→ Task item
Please start at the first line of the records beneath and quote each line exactly, ending with the line containing "Co-folded model of".

--- Information Enclosed Below ---

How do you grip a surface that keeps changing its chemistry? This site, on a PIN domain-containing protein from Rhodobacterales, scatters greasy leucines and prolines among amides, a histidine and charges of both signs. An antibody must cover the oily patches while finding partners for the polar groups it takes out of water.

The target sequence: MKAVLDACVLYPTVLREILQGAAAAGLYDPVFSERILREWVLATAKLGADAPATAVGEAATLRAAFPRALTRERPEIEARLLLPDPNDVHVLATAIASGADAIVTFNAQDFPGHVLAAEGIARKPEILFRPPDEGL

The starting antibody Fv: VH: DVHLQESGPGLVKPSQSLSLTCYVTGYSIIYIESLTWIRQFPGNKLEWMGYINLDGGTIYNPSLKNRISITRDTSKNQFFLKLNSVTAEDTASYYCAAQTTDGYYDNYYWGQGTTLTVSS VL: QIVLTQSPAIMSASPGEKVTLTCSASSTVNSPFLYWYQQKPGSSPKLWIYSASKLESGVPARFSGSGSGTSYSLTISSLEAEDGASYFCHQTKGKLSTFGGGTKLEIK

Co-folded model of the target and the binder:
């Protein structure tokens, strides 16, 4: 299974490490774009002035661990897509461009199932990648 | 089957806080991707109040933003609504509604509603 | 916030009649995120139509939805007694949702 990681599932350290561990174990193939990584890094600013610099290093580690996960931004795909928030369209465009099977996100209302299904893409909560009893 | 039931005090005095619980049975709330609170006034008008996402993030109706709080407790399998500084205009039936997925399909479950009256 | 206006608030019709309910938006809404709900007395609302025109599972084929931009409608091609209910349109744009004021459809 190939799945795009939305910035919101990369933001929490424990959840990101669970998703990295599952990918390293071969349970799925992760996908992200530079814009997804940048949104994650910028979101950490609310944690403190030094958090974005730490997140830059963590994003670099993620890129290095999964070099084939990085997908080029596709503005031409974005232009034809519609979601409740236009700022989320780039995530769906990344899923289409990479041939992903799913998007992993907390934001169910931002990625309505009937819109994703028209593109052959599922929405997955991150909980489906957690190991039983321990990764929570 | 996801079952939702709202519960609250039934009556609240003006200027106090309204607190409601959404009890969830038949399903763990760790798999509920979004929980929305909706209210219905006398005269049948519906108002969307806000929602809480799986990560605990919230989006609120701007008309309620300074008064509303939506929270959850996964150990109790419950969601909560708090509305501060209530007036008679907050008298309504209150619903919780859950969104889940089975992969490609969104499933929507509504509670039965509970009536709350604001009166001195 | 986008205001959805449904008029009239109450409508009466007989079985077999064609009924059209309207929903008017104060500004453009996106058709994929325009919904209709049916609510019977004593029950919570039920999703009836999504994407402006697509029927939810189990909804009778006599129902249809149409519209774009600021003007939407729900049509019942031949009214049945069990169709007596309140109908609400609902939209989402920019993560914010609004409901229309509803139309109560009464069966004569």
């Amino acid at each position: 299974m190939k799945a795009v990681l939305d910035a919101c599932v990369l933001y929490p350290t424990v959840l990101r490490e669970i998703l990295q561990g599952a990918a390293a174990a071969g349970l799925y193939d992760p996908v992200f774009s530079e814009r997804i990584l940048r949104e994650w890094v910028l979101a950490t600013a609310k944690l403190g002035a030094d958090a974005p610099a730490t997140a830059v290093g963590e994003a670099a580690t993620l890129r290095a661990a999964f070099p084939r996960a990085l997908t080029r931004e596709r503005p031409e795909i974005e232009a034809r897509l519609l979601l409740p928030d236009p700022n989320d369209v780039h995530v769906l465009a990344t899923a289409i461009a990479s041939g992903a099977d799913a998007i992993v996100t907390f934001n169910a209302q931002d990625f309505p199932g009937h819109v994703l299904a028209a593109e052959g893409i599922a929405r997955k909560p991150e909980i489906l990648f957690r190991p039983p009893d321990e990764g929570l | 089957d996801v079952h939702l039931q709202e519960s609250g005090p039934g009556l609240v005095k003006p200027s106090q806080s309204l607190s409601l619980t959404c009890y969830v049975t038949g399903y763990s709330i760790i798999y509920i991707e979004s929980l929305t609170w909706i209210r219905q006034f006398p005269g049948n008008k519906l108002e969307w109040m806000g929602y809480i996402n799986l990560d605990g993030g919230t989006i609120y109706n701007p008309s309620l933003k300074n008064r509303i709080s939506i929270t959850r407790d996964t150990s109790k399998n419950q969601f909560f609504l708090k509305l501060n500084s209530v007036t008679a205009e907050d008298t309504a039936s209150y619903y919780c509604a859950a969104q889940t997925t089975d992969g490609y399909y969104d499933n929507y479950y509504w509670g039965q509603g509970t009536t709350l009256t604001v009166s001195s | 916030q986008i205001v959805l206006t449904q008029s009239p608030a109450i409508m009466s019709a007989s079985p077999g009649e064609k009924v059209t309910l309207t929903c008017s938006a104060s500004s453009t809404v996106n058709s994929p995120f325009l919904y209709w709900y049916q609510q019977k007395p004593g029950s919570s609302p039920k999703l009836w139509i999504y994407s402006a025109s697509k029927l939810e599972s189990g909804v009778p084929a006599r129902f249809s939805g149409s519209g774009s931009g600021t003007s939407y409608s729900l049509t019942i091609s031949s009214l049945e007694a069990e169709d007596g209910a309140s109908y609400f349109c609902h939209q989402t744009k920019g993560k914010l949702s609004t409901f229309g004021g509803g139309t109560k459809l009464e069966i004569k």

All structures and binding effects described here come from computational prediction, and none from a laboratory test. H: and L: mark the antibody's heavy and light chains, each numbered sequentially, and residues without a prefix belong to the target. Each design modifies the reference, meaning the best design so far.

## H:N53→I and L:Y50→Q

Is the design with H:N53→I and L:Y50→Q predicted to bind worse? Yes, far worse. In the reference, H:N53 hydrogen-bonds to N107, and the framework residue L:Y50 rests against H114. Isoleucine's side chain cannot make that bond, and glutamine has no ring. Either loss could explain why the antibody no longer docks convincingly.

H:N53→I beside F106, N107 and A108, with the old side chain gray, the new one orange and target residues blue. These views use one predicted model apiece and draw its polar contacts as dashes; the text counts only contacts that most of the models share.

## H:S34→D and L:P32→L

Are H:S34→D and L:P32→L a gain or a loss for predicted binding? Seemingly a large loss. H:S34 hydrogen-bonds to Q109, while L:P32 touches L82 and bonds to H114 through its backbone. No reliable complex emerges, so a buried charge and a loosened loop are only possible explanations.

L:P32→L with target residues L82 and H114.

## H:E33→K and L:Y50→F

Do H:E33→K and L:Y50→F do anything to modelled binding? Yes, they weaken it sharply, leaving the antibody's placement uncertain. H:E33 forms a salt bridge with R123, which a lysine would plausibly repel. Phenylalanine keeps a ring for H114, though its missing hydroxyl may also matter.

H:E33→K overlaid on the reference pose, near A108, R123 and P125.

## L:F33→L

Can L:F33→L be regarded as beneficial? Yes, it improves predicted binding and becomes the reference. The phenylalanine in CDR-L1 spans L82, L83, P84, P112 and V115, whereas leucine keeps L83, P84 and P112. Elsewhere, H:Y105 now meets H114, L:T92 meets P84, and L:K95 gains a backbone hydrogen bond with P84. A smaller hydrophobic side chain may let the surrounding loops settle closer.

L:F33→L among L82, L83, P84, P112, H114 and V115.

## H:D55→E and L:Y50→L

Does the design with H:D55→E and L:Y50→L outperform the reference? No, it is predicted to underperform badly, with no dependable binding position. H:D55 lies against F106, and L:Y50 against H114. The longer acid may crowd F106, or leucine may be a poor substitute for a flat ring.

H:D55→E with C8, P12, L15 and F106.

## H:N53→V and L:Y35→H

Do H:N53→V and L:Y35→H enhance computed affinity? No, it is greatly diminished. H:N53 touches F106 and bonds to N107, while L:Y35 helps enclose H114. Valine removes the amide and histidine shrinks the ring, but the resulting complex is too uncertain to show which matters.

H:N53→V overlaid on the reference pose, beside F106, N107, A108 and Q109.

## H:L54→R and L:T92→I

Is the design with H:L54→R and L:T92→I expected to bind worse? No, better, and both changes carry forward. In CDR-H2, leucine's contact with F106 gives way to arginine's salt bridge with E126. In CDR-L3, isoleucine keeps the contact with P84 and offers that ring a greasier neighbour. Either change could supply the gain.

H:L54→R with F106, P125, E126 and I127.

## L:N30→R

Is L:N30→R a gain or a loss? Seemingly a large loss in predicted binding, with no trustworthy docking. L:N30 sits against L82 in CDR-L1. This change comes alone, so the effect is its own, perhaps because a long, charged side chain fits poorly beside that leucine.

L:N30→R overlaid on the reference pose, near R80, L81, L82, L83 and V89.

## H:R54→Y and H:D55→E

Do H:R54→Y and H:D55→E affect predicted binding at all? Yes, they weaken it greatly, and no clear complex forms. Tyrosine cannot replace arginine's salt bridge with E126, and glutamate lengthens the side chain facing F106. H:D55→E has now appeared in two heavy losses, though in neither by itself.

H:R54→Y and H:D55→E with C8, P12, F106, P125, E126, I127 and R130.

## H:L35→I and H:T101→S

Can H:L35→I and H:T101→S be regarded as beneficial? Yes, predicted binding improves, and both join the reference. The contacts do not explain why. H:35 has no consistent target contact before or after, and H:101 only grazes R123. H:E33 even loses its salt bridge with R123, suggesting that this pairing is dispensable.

--- End of Enclosed Information ---

→ Answer to the exercise
How do you grip a surface that keeps changing its chemistry? This site, on a PIN domain-containing protein from Rhodobacterales, scatters greasy leucines and prolines among amides, a histidine and charges of both signs. An antibody must cover the oily patches while finding partners for the polar groups it takes out of water.

The target sequence: MKAVLDACVLYPTVLREILQGAAAAGLYDPVFSERILREWVLATAKLGADAPATAVGEAATLRAAFPRALTRERPEIEARLLLPDPNDVHVLATAIASGADAIVTFNAQDFPGHVLAAEGIARKPEILFRPPDEGL

The starting antibody Fv: VH: DVHLQESGPGLVKPSQSLSLTCYVTGYSIIYIESLTWIRQFPGNKLEWMGYINLDGGTIYNPSLKNRISITRDTSKNQFFLKLNSVTAEDTASYYCAAQTTDGYYDNYYWGQGTTLTVSS VL: QIVLTQSPAIMSASPGEKVTLTCSASSTVNSPFLYWYQQKPGSSPKLWIYSASKLESGVPARFSGSGSGTSYSLTISSLEAEDGASYFCHQTKGKLSTFGGGTKLEIK

Co-folded model of the target and the binder:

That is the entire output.